I just wanted to say that a really really fast moving particle can in fact produce gravitational effects

The spacetime geometry produced by the particle is invariant; it does not depend on how fast you are moving relative to it.

a gravitational plane wave pulse along the (arbitrarily) $x$ direction (see my posting #12)

A better (and closer to B-level) way to say it would be that this is what the invariant spacetime geometry produced by the source "looks like" if you and it have a relative speed along the $x$ direction that is close to the speed of light. It does not mean that, just by moving relative to you at close to the speed of light, the source magically acquires gravitational effects that it would not have otherwise.

 

[ergospherical]

yeah man that's so true, right on sir
there's a close analogy to electromagnetism, I can elucidate if OP would like (what's your background mate?)

 

[hmmm27]

It's probably not what you had in mind, but there's still some interesting avenues to think about. In the rest frame of the mass the spacetime is Schwarzschild; you can boost coordinates by $v$ and take $v \rightarrow 1$ (there's a little subtlety required in taking this limit because you need to fiddle around with the coordinates to make the limit exist - see "Aichelburg-Sexl ultraboost"). The resulting metric has a delta-function containing term which spikes on the hyperplane $x=t$. The strong localised curvature constitutes a so-called pp-plane-wave pulse, which is a measurable gravitational pulse.

(realizing I may regret asking this, but...)
That any relation to frame-dragging ? (a gravitational or probably "simply" spacetime phenomenon)

 

[Ibix]

(realizing I may regret asking this, but...)
That any relation to frame-dragging ?

It's a rigorous version of the only-in-some-senses-accurate claim that the gravitational field of a massive body will length contract in its direction of motion. In the limit as its speed relative to you approaches $c$ it becomes an impulsive change in your course.

(a gravitational or probably "simply" spacetime phenomenon)

Not sure what distinction you are trying to make here.

 

[ergospherical]

Not really, no. Frame-dragging crops up in various places where things are rotating, e.g. in Kerr particles with zero angular momentum $l = u \cdot (\partial / \partial \phi)$ exhibit non-zero angular velocities $d\phi / dt$.

 

[hmmm27]

Not sure what distinction you are trying to make here.

the possibility of gravitons distinct from spacetime ; just leaving some options open.

Not really, no. Frame-dragging crops up in various places where things are rotating, e.g. in Kerr particles with zero angular momentum $l = u \cdot (\partial / \partial \phi)$ exhibit non-zero angular velocities $d\phi / dt$.
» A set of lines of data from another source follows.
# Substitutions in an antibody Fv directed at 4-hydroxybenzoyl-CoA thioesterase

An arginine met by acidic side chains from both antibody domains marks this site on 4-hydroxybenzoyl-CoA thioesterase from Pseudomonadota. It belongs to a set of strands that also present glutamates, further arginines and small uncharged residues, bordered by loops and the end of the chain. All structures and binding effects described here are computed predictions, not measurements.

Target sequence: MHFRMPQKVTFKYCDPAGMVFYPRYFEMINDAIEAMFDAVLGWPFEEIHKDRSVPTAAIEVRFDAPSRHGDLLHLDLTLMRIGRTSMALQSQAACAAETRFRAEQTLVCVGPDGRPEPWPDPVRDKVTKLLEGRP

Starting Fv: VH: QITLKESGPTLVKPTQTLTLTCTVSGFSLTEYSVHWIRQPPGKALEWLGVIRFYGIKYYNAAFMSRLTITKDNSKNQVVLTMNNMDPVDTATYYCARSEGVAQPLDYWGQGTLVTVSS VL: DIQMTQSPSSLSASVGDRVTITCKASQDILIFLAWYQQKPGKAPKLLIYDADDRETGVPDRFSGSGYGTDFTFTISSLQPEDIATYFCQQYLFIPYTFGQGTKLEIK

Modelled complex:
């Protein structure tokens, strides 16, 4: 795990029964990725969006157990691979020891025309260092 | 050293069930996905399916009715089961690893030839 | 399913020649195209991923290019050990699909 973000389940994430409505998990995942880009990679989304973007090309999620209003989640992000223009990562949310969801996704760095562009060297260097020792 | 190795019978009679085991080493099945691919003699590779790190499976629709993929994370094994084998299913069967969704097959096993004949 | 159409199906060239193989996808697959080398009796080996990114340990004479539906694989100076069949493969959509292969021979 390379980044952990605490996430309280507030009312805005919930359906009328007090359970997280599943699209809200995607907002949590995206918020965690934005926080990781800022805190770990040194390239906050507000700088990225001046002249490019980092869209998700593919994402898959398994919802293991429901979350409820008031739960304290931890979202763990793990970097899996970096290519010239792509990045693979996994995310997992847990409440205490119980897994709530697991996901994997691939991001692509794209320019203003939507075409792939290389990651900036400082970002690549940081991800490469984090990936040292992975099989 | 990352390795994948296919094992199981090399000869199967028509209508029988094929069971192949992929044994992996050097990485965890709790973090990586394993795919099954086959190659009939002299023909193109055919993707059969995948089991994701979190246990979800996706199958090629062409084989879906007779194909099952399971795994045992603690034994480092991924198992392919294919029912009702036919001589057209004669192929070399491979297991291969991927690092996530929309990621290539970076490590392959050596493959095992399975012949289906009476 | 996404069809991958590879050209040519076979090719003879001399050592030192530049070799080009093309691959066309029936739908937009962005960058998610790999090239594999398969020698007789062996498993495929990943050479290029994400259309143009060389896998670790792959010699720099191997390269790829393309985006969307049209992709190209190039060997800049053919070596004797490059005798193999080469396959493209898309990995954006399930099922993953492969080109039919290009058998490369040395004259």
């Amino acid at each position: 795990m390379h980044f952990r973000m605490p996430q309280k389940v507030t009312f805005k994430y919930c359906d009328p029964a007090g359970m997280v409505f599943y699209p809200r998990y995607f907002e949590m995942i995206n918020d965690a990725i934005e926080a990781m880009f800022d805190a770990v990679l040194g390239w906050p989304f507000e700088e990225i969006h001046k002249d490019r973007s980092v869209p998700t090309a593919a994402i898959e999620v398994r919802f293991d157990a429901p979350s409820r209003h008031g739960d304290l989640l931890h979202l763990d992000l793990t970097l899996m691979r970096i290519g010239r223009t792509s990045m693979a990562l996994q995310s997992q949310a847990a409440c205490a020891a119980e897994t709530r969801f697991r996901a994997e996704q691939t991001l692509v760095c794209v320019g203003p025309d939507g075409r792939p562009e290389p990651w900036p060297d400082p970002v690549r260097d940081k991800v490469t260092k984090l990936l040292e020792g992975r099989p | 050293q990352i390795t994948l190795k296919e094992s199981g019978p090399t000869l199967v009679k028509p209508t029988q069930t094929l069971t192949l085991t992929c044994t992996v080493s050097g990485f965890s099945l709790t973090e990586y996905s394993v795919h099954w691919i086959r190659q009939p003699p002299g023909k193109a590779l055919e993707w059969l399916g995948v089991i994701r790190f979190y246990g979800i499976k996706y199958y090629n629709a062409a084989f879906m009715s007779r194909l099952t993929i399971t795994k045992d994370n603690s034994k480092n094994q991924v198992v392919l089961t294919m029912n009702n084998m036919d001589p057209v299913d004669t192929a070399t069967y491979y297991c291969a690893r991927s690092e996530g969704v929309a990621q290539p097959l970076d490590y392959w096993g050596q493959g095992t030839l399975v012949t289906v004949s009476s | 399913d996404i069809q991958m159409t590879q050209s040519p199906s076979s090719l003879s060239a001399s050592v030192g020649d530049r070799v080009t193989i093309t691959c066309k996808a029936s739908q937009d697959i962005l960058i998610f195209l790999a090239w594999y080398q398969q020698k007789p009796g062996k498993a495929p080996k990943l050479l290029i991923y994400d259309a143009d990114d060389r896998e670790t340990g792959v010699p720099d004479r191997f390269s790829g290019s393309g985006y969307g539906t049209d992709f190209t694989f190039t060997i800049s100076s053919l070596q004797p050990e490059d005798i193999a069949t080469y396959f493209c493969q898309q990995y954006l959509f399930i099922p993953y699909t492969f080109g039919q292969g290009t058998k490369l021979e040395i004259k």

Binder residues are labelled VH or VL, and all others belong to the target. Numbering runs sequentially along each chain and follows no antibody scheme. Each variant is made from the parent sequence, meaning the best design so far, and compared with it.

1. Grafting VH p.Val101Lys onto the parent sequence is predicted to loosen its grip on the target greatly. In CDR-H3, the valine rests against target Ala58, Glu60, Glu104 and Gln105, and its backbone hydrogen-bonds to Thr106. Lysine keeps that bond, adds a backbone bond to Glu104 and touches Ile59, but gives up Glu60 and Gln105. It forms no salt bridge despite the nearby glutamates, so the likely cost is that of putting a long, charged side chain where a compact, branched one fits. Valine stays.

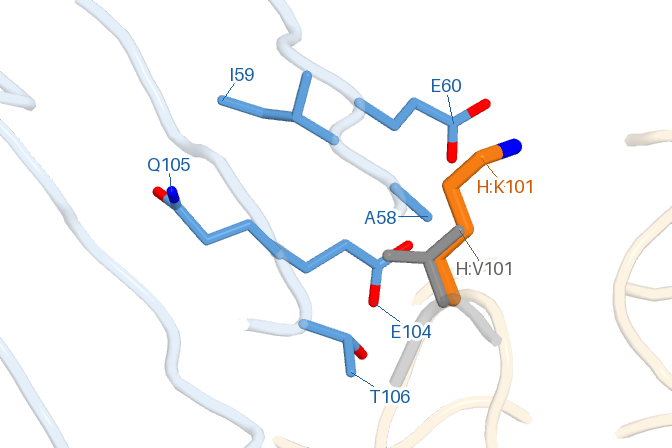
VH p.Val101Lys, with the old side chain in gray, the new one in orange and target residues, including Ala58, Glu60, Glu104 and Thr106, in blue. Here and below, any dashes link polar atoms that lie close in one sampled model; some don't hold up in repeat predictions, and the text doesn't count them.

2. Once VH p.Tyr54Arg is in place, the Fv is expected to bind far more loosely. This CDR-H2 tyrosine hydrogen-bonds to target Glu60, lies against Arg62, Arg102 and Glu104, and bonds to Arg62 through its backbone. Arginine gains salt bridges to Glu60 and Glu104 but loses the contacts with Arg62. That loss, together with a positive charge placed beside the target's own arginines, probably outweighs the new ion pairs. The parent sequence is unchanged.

What about two massy objects on hyperbolic "orbits" to each other: there is a relative rotation as they approach pass and depart.

 

[ergospherical]

That's the 2-body problem, and it's quite complicated relativistically. You approximate the solutions with the so-called $k$PN post-Newtonian approximations, where you keep $k$ post-Newtonian terms in the expansion of the metric. I've come across some work to this effect regarding binary star systems, but not the situation you're describing. (In any case, not particularly any relation to what is known as frame dragging.)

 

[PeterDonis]

any relation to frame-dragging ?

No. As @ergospherical says, frame dragging is a feature of spacetimes in which there are rotating sources. It has nothing to do with the relative velocity of the source and a test object.

 

[PeterDonis]

the possibility of gravitons distinct from spacetime

I'm not sure what this means, but whatever it is, it's personal speculation.

just leaving some options open.

Personal speculations are off limits here. Please take note.

 

[PeterDonis]

Thread closed for moderation.

 

[PeterDonis]

The OP's question has been answered, and the thread will remain closed. Thanks to everyone who responded.